Suppose $A$ is a $ 3 × 3$ matrix and it satisfies $ A^T = −A$. Prove that $\det(A)= 0$.

Question

I think it may relate to the space? $A^T = -A$ can prove the column space is equal to the row space.

How to prove the $\det(A)$?

Answer 1

You have, by using properties of the determinant $$ -\det(A)=(-1)^3\det(A)=\det(-A)=\det(A^T)=\det(A) $$ Hence $\det(A)=0$. Here I have used $$ \det(-A)=\det(-I_nA)=\det(-I_n)\det(A)=(-1)^n \det(A), $$ where $I_n$ denotes the $n \times n$ unit matrix as well as $\det(A^T)=\det(A)$.

Answer 2

$det(A^T) =det(A) $

$det(cA) =c^n det(A) $ (determinant is linear in each row and each column)

$det(A^T) =det(-A) $

$\implies det(A) =(-1) ^n det(A) $

If the order of the matrix $(n) $ is odd . Then,

$det(A) =-det(A) $

And, $det(A) =0$ [ provided the scalar field is not of characteristics $ 2$]

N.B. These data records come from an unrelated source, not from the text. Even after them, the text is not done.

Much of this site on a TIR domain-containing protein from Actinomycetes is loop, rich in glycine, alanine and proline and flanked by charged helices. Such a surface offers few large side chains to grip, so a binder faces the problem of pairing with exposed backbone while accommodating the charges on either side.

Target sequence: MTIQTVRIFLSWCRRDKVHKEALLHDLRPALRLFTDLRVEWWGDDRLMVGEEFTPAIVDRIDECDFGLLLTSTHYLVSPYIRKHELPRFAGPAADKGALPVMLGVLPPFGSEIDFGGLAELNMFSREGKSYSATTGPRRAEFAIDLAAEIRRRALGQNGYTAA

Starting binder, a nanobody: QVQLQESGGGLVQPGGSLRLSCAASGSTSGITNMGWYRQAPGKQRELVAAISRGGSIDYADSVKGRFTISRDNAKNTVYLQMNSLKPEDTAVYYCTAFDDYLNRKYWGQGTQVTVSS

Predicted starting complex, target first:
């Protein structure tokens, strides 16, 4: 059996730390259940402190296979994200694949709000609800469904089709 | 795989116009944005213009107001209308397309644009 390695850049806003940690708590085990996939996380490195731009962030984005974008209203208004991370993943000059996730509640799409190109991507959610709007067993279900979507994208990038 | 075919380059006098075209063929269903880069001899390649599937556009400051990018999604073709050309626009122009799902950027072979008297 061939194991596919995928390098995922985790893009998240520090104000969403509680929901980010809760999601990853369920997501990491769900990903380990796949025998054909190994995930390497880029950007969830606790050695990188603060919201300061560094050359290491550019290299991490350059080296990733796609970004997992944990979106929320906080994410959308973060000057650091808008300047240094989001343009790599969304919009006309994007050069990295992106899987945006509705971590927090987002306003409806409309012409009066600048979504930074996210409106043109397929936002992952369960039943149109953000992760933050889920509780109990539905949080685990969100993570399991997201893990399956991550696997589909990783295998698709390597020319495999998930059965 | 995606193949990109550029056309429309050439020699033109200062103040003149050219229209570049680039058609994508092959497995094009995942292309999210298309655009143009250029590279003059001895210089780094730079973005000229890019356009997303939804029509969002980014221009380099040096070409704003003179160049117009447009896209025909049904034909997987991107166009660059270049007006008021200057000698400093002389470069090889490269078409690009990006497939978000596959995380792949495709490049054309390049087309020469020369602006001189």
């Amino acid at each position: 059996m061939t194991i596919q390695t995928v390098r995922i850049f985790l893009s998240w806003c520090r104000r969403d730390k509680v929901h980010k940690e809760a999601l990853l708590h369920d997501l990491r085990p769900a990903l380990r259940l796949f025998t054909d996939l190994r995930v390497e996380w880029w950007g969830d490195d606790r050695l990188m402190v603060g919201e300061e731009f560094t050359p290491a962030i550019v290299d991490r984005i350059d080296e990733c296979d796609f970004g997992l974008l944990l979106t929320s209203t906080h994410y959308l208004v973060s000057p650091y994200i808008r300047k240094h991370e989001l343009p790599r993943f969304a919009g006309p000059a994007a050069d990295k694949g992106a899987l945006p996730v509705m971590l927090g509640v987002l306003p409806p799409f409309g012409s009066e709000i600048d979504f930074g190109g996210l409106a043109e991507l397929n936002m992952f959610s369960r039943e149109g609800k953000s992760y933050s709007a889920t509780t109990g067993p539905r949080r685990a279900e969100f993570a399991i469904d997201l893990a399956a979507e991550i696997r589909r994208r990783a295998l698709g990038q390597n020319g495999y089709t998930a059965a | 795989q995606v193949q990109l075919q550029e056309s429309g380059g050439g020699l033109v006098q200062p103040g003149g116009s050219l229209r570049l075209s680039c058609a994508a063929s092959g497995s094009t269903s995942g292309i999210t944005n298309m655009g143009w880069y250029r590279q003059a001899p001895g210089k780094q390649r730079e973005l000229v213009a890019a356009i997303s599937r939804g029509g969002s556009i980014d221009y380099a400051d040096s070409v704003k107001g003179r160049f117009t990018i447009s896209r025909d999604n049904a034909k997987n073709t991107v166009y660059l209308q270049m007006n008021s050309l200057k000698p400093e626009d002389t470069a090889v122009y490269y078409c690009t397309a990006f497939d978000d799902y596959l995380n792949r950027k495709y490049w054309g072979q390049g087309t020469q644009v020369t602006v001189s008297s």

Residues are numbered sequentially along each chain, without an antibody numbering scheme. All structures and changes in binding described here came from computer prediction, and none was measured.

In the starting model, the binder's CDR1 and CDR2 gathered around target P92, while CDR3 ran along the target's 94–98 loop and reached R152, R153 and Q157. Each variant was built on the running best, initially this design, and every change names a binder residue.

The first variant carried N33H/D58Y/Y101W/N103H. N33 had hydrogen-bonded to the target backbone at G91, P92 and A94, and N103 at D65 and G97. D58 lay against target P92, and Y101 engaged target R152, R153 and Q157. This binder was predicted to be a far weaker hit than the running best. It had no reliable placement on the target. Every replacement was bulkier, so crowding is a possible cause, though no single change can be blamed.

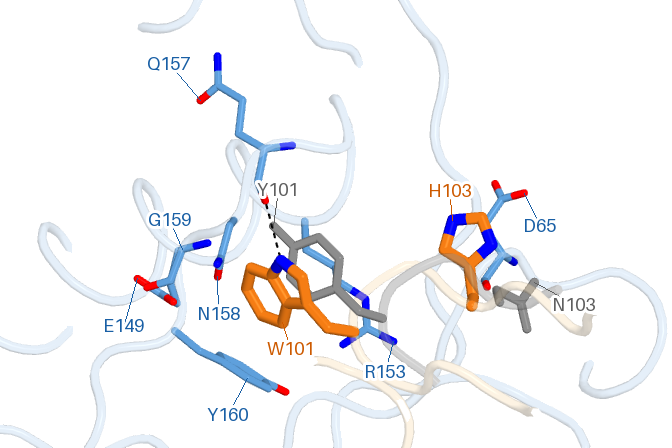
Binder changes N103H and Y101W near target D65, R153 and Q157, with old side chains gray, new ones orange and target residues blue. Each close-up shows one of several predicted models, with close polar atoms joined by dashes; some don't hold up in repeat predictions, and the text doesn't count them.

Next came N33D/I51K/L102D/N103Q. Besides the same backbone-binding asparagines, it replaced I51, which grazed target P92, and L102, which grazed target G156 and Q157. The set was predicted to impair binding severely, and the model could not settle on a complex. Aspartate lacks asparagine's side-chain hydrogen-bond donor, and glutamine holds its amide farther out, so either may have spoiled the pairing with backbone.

If the order of the matrix is even, then nothing can be said.

For an example,

$A= \begin {bmatrix} 0 & -1 \\ 1 & 0 \end{bmatrix}$

Then, $A^T=-A$ and $det(A) = 1$

Alternative:

$det(A) =\text{ product of the eigen values} $

If order of $A$ is $ n=odd$, then the characteristics equation of $A$ is a polynomial of odd degree.

Any polynomial of odd degree must have a real root.

i.e any matrix of odd order has a real eigen value.

Eigen value of a skew-symmetric matrix is either $ 0$ or complex numbers.

Hence, $det(A) =0$